Modal Analysis and Vortex Trajectory Description for Tip Leakage Flow of a Transonic Turbine Cascade

Tip leakage vortex (TLV), which develops from the clearance between the turbine blade and casing, has been studied for decades. Nevertheless, some associated phenomena, such as its unsteady behaviors, are still not well understood. In the present work, an unsteady simulation of a transonic turbine cascade was conducted by using a validated unsteady Reynolds averaged Navier-Stokes (URANS) technique with the k-omega shear stress transport (SST) turbulence model. Typical three-dimensional vortical topology in the tip region of this transonic turbine blade was depicted based on the vortex and shock wave identification. Afterwards, quantitative descriptions of TLV transient parameters, including core position, radius, intensity, wandering motion amplitude and their statistical analysis were also provided via an ellipse fitting method.
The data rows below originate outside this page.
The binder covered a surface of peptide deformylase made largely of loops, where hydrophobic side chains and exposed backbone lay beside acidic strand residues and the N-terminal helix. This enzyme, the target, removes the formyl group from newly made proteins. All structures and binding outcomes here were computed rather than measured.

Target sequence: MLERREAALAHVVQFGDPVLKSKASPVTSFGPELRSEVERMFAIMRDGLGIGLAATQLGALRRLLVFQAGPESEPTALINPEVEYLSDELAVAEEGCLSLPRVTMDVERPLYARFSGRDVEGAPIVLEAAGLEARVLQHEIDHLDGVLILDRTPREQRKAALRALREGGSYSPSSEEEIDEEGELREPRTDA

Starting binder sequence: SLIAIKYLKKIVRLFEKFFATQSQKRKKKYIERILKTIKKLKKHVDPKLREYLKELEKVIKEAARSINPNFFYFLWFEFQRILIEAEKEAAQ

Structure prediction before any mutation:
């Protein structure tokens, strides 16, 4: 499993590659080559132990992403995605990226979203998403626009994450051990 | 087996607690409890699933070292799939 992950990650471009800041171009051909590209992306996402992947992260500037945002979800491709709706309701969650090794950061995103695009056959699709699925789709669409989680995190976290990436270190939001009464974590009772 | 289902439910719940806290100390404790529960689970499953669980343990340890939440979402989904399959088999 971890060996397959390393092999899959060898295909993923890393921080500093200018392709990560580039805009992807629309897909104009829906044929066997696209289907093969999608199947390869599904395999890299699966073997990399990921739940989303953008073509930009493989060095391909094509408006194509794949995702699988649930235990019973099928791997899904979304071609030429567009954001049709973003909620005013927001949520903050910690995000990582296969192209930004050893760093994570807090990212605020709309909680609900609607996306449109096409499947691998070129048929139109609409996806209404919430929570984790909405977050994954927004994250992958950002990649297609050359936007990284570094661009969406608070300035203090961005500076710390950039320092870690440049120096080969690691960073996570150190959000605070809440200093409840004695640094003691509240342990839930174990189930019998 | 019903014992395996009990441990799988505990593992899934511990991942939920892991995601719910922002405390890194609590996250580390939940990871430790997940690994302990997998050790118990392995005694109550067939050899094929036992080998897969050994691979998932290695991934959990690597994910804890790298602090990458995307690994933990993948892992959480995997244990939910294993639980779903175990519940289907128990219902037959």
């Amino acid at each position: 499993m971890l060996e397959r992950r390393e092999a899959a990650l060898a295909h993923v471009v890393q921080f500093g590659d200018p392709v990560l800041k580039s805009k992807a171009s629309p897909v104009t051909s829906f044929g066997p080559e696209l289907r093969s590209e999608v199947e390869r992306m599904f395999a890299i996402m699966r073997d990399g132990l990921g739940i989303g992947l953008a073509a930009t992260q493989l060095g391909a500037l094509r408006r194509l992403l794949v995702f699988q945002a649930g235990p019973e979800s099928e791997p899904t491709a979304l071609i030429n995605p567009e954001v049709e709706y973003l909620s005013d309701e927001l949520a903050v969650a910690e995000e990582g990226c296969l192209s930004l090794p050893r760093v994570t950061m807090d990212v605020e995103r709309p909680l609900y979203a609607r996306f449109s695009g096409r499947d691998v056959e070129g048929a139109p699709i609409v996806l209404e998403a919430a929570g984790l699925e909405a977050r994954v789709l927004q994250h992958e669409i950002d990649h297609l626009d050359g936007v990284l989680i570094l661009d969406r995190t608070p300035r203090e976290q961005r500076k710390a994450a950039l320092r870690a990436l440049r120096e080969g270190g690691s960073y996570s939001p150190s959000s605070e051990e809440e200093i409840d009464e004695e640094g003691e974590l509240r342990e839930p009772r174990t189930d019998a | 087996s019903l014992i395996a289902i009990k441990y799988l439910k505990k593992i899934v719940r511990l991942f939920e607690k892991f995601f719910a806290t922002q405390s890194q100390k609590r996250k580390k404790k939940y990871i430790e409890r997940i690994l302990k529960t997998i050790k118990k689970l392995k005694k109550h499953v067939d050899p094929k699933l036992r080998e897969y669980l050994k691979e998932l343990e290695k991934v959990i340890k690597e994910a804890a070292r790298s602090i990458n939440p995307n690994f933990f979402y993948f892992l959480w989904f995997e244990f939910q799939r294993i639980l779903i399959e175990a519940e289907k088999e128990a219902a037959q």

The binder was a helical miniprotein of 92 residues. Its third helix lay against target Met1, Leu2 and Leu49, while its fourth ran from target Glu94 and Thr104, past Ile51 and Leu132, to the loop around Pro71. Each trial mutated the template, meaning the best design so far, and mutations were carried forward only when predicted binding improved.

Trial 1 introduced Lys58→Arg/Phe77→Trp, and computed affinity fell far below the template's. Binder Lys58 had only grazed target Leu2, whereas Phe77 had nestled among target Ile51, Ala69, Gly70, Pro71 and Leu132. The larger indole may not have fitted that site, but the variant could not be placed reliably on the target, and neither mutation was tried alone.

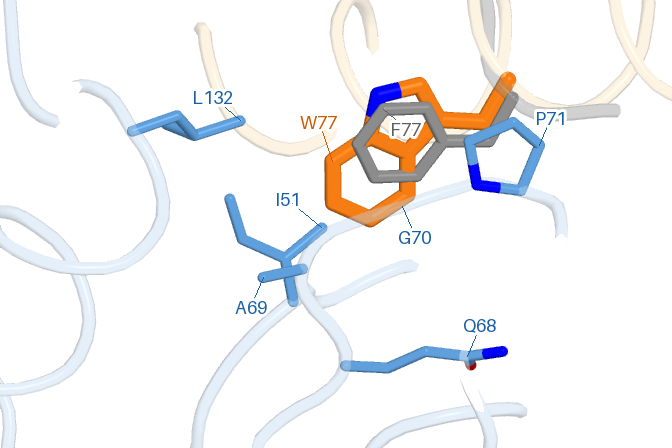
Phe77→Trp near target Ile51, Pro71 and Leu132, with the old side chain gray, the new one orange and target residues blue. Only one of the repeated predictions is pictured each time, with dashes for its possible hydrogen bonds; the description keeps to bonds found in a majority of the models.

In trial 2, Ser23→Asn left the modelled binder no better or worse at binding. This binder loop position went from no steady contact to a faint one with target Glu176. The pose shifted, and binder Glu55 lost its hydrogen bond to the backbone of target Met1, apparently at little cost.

Combined with the turbulent parameters in the tip region, it is recognized that the breakdown of TLV does not occur upstream of the trailing edge, and the TLV wandering, especially the spanwise motion is a dominant unsteady feature as migrating downstream. To mathematically extract underlying flow features of tip leakage flow (TLF), two data-driven modal analysis techniques, namely proper orthogonal decomposition (POD) and dynamic mode decomposition (DMD), are presented to complement one another to reveal underlying flow feature. Observation of modes distribution allowed qualitative identification of shockwaves, vortical cluster and corresponding transient interaction. Results of POD show that the dominant unsteady structures in the tip region exhibit various morphology with moving downstream. In the front part near the leading edge, the oscillation of separation bubble and bifurcation of passage vortex paly a dominant role; while in the middle part of the tip region, the corresponding factors are the wandering of TLV and unsteady interaction between shock waves and TLF/TLV. In the vicinity of the trailing edge, the instability induced by the mixing of large-scale vortices serves as the main factor in the context of flow unsteadiness. Both the POD and DMD methods can decompose the dominant frequency of TLV evolution and its harmonic frequencies; however, the DMD method presents a superiority in segregating the high-frequency components and their corresponding unsteady structures.